鮮やかな色彩で緻密に描かれた不思議な世界。そこには、光と闇、温かさと冷たさといった複雑な感情が混在する。絵を見たり、本を手にとったことがある方はおわかりかと思うが、画家のjunaidaが描き出す絵の世界は、見る者に様々な感情を湧き起こす。
東京・立川の〈PLAY! MUSEUM〉では10月8日から、junaidaの絵の魅力を余すところなく堪能し、絵の世界に入り込んだような体験ができる展覧会『IMAGINARIUM』が開催されている。junaidaにとって美術館では初となる展覧会で、会場には400点を超える原画が展示される予定だ。
展示タイトルに使用された言葉「IMAGINARIUM」というのは、想像するという言葉に場所を表す接尾語「-ium」を付したものだ。

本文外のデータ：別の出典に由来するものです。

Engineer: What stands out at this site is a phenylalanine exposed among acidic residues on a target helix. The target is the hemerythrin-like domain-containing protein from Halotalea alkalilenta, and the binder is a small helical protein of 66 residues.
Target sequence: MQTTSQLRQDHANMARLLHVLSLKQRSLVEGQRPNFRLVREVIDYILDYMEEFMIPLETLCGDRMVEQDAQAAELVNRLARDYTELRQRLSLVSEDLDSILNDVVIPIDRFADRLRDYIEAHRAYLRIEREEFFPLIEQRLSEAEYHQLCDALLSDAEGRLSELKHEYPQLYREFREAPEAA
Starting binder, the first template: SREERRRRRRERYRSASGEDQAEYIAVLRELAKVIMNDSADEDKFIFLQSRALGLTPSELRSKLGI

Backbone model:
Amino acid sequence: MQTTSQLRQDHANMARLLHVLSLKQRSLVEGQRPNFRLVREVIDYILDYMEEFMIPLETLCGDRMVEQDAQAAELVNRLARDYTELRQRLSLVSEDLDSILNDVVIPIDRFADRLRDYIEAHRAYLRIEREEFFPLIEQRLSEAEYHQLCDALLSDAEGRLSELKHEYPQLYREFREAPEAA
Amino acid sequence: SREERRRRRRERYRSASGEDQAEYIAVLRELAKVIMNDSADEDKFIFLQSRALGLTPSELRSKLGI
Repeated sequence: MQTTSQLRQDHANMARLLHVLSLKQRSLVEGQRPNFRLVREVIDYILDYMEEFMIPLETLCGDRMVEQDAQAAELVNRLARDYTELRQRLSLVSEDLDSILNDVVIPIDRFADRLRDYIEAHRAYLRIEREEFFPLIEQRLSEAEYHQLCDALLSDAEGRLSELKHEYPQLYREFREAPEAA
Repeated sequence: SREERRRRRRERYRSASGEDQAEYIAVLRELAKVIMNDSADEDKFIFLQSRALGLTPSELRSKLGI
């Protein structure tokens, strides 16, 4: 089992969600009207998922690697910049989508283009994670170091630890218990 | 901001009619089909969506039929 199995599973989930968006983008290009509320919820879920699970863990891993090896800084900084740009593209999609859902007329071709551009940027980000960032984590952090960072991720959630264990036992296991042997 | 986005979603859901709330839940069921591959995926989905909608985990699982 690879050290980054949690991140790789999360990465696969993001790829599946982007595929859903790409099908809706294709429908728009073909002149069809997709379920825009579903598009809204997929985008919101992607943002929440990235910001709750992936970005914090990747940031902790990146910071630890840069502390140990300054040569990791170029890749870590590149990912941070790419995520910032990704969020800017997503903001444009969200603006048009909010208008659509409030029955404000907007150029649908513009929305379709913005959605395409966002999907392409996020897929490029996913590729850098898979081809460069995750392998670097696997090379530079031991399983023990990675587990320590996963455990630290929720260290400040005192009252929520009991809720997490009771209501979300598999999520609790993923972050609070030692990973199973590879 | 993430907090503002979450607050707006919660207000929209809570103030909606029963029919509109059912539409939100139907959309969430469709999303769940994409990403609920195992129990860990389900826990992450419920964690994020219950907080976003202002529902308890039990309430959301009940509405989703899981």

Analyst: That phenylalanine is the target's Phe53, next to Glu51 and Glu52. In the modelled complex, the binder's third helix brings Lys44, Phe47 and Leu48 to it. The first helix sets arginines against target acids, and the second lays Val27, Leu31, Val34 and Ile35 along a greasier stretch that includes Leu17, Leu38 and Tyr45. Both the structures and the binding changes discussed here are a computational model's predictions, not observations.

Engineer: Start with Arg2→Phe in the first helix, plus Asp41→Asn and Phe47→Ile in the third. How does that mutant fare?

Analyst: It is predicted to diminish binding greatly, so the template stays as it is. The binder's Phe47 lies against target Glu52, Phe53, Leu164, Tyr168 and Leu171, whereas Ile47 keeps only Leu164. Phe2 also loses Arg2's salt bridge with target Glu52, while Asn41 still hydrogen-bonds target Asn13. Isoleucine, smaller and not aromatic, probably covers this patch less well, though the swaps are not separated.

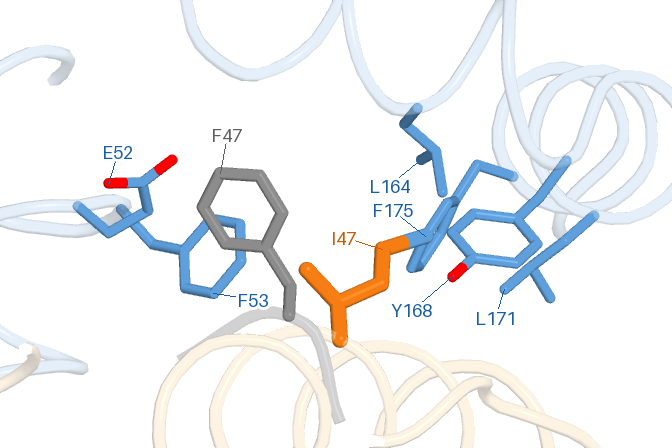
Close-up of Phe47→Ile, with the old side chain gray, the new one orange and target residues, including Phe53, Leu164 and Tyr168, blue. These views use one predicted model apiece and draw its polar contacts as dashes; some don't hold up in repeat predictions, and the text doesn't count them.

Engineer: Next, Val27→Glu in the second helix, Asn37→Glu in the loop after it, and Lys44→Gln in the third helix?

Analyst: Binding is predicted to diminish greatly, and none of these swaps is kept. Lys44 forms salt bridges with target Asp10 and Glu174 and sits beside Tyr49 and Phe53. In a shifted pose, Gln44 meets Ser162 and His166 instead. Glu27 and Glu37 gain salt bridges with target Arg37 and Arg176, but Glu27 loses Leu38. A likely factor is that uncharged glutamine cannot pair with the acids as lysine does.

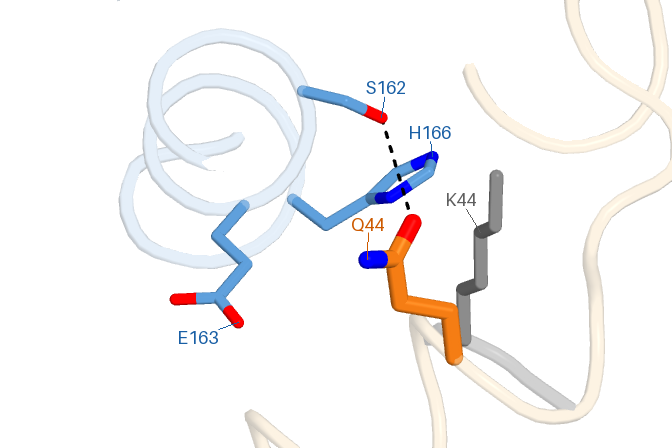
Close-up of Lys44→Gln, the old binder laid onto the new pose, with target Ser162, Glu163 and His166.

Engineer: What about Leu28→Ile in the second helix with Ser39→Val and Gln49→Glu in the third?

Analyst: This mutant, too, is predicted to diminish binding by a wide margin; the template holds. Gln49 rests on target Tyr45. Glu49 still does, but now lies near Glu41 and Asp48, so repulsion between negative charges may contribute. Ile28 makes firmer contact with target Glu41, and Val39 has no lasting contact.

「頭の中はどうなってるの? という質問を受けることがたまにありますが、この展覧会がひとつの答えになるかもしれないです。一人の絵描きの内面を、歩いて観て回れる想像の美術館、というようなイメージです」
展示は「輪郭の扉」というエリアから始まる。今回描き下ろした三連画が、完成前の線画の状態で引き伸ばされ展示される。まさに作品の輪郭だ。そして色のない世界からカラフルな世界へ。
展示室ではjunaidaの脳内宮殿の中で、400点以上もの原画そのものと、原画に描かれた世界観を全身で堪能できる。原画の展示方法にも工夫が凝らされており、メインビジュアルの三連画は線画の大判出力の他に、原画とカラー版の大判出力も空間に配置される。原画の緻密な世界から目を上げると、視界いっぱいに絵の世界が広がるようなイメージだ。
また、『怪物園』(福音館書店)の巨大アニメーションも見もの。絵本に登場する怪物たちと一緒に行進することで、観客は、現実と本の中にあったはずの空想世界の境界が曖昧になることを体感できるだろう。
「作品の世界を味わうのと同時に、距離感や大きさの感覚が揺らぐような不思議な体験になったら素敵だなと思います」
〈PLAY! MUSEUM〉東京都立川市緑町3-1 TEL 042 518 9625。~2023年1月15日。10時~17時(土・日・祝~18時)。無休(年末年始除く)。1,800円。会期中は関連イベントも。